* Aim of the task *
Exclude the pictures and reproduce exactly the lines that run from the one holding "In trial 10, LC" to the end of the entries below.

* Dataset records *
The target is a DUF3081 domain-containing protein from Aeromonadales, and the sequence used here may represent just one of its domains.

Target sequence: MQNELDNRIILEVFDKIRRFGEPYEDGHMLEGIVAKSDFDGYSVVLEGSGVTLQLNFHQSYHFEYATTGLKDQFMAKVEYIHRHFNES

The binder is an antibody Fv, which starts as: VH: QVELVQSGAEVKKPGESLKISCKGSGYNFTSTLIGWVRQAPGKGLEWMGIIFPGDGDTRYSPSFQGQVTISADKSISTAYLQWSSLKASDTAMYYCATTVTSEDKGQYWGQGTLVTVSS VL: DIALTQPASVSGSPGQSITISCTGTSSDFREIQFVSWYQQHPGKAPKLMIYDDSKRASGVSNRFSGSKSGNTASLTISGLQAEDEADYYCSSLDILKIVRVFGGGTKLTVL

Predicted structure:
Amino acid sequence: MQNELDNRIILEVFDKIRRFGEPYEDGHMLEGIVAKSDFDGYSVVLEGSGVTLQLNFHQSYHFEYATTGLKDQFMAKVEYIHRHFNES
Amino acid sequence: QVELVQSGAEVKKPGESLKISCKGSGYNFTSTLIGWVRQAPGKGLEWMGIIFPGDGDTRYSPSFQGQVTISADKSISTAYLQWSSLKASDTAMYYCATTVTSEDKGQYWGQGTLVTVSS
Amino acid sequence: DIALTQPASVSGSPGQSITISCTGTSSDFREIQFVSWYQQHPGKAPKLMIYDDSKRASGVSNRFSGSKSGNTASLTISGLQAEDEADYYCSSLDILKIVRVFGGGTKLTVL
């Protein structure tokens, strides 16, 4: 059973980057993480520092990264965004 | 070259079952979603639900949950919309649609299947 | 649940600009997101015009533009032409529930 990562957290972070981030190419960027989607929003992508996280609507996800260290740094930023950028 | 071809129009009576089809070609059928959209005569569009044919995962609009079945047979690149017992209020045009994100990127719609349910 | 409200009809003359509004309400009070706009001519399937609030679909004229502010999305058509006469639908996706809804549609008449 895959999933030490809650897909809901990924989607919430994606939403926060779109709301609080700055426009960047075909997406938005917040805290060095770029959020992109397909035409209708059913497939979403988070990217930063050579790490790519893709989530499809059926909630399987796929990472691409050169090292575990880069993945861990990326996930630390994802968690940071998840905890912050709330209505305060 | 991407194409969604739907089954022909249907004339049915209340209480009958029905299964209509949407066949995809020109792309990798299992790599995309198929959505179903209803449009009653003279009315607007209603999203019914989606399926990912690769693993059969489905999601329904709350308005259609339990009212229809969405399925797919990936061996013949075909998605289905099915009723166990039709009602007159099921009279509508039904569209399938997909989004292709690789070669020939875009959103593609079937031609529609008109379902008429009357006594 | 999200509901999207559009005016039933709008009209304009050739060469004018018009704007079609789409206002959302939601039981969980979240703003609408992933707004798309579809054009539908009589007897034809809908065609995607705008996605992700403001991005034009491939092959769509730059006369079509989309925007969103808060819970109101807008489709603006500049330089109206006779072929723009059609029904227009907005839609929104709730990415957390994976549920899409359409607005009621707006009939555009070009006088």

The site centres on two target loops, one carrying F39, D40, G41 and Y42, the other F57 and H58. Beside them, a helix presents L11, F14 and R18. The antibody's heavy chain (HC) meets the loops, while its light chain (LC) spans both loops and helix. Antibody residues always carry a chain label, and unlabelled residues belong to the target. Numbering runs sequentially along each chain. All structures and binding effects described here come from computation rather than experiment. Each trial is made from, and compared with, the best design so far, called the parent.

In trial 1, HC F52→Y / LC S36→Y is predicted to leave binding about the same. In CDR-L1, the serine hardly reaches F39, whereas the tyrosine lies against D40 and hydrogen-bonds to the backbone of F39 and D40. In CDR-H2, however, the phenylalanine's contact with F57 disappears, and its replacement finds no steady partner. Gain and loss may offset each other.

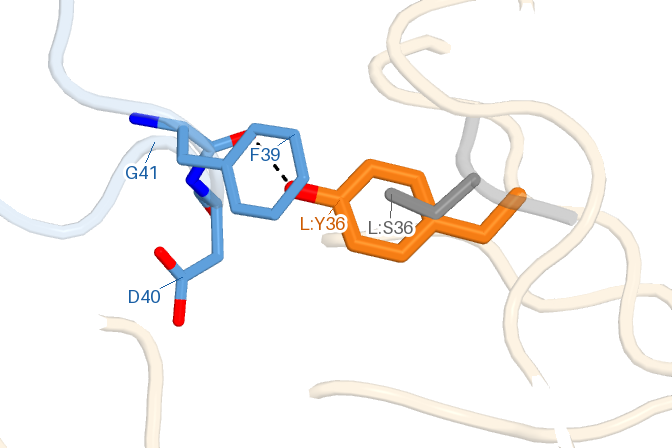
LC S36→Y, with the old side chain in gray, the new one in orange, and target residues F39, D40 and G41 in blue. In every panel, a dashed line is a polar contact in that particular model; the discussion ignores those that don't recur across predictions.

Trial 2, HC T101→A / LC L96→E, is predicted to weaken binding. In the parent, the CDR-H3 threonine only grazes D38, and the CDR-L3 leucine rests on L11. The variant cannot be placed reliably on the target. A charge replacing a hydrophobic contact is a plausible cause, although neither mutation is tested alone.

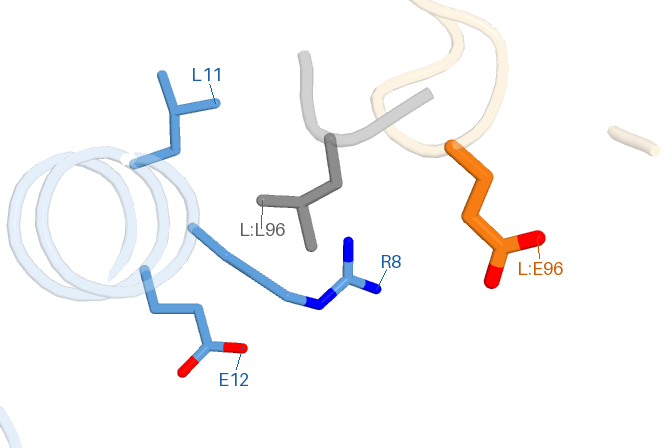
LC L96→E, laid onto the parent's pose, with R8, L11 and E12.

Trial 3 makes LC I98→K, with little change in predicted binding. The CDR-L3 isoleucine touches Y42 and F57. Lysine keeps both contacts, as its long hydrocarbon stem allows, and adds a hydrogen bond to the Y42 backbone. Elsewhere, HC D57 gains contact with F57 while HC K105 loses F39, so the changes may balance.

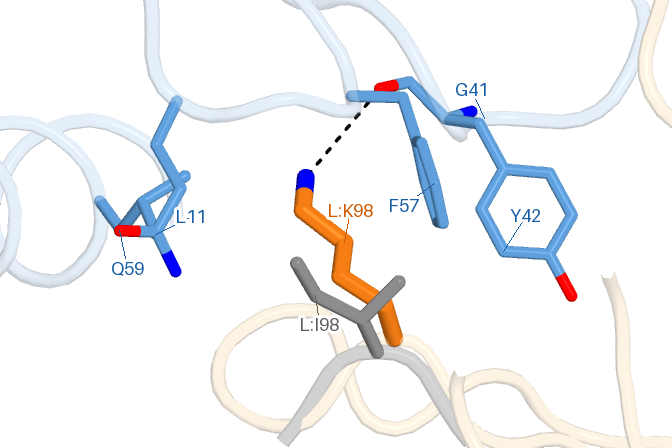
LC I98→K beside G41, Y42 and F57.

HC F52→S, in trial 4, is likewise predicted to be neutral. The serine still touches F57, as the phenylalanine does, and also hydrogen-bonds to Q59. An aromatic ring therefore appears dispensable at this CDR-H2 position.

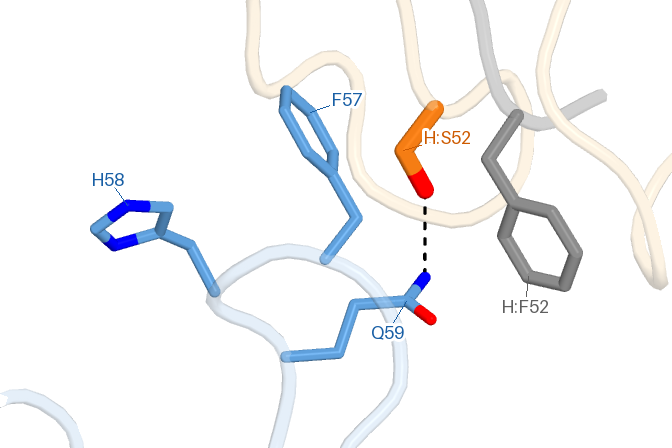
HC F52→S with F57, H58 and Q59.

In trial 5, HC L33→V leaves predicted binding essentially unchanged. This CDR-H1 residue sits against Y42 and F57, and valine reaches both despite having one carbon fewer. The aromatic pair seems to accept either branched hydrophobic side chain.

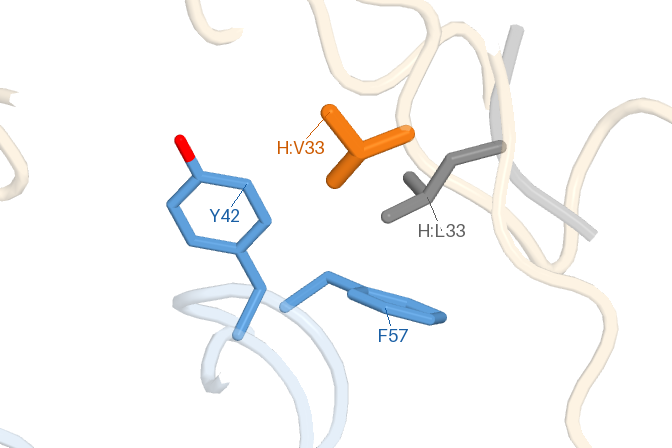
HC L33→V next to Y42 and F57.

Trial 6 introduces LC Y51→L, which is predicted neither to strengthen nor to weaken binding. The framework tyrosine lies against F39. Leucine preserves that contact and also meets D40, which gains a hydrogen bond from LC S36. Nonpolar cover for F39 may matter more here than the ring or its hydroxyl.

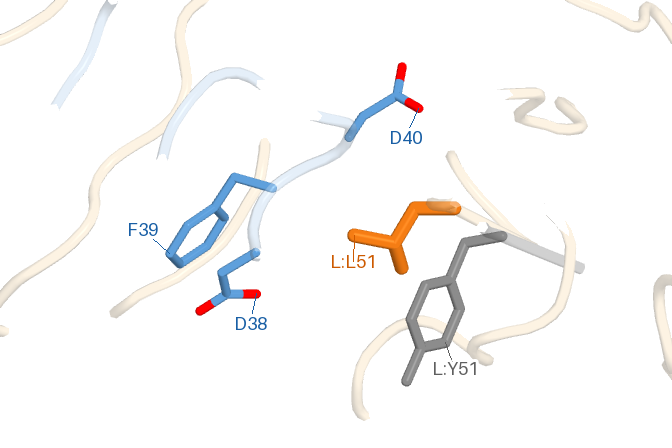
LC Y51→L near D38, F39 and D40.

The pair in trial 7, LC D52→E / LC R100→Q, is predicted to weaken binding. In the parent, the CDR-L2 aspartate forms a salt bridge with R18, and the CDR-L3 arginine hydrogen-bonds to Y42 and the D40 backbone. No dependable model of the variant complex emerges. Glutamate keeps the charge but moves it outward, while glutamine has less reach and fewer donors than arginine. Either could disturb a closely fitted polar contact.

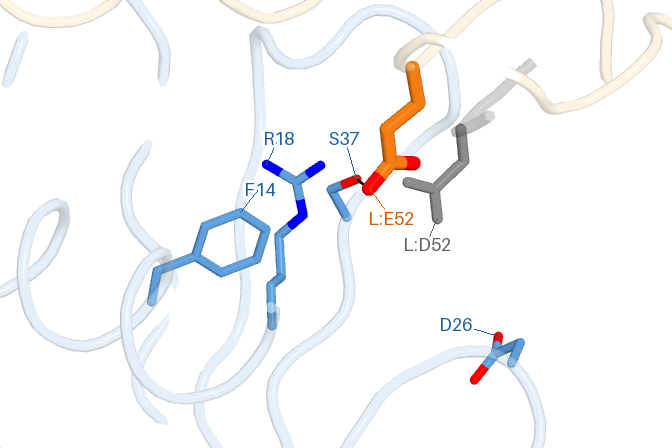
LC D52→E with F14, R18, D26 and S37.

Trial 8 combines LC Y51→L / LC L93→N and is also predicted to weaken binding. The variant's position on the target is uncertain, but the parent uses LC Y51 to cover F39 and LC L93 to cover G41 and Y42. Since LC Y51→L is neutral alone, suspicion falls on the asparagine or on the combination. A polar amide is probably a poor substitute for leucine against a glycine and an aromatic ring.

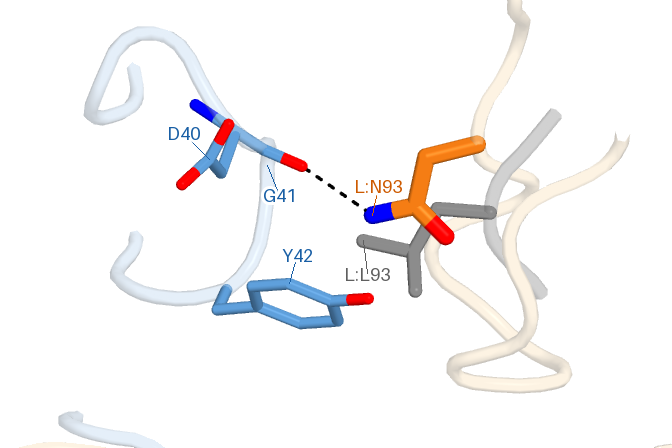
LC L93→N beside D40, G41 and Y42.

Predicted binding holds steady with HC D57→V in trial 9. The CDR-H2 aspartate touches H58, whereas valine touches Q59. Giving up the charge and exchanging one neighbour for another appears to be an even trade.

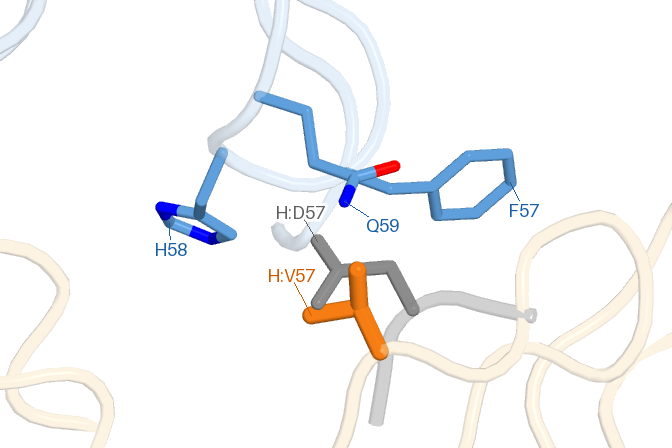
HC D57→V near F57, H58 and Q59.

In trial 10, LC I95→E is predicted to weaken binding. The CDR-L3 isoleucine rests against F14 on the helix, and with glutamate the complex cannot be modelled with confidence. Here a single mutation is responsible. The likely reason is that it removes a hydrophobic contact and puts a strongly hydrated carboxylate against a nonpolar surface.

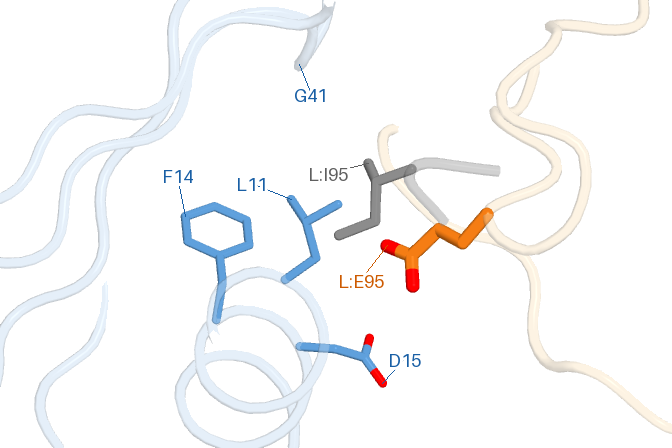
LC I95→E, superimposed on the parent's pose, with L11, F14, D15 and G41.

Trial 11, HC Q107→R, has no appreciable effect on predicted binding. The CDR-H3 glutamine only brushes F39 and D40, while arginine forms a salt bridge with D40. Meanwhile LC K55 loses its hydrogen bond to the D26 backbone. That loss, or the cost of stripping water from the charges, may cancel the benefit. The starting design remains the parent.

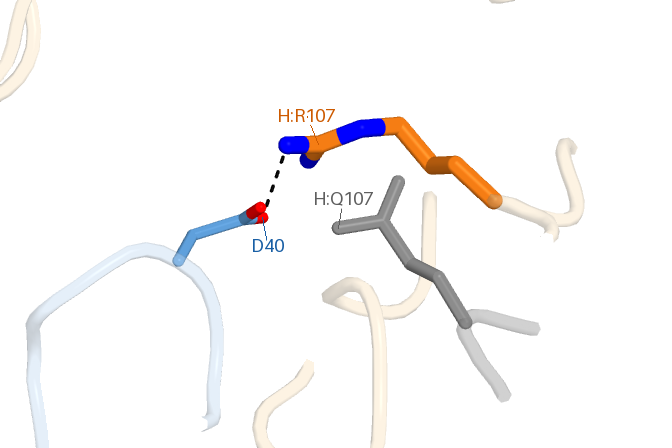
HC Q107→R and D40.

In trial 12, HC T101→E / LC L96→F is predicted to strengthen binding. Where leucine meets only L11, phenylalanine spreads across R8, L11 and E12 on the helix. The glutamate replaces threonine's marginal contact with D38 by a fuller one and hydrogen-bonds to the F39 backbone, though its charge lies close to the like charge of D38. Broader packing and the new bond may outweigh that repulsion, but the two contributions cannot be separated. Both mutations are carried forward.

* Written solution *
In trial 10, LC I95→E is predicted to weaken binding. The CDR-L3 isoleucine rests against F14 on the helix, and with glutamate the complex cannot be modelled with confidence. Here a single mutation is responsible. The likely reason is that it removes a hydrophobic contact and puts a strongly hydrated carboxylate against a nonpolar surface.

LC I95→E, superimposed on the parent's pose, with L11, F14, D15 and G41.

Trial 11, HC Q107→R, has no appreciable effect on predicted binding. The CDR-H3 glutamine only brushes F39 and D40, while arginine forms a salt bridge with D40. Meanwhile LC K55 loses its hydrogen bond to the D26 backbone. That loss, or the cost of stripping water from the charges, may cancel the benefit. The starting design remains the parent.

HC Q107→R and D40.

In trial 12, HC T101→E / LC L96→F is predicted to strengthen binding. Where leucine meets only L11, phenylalanine spreads across R8, L11 and E12 on the helix. The glutamate replaces threonine's marginal contact with D38 by a fuller one and hydrogen-bonds to the F39 backbone, though its charge lies close to the like charge of D38. Broader packing and the new bond may outweigh that repulsion, but the two contributions cannot be separated. Both mutations are carried forward.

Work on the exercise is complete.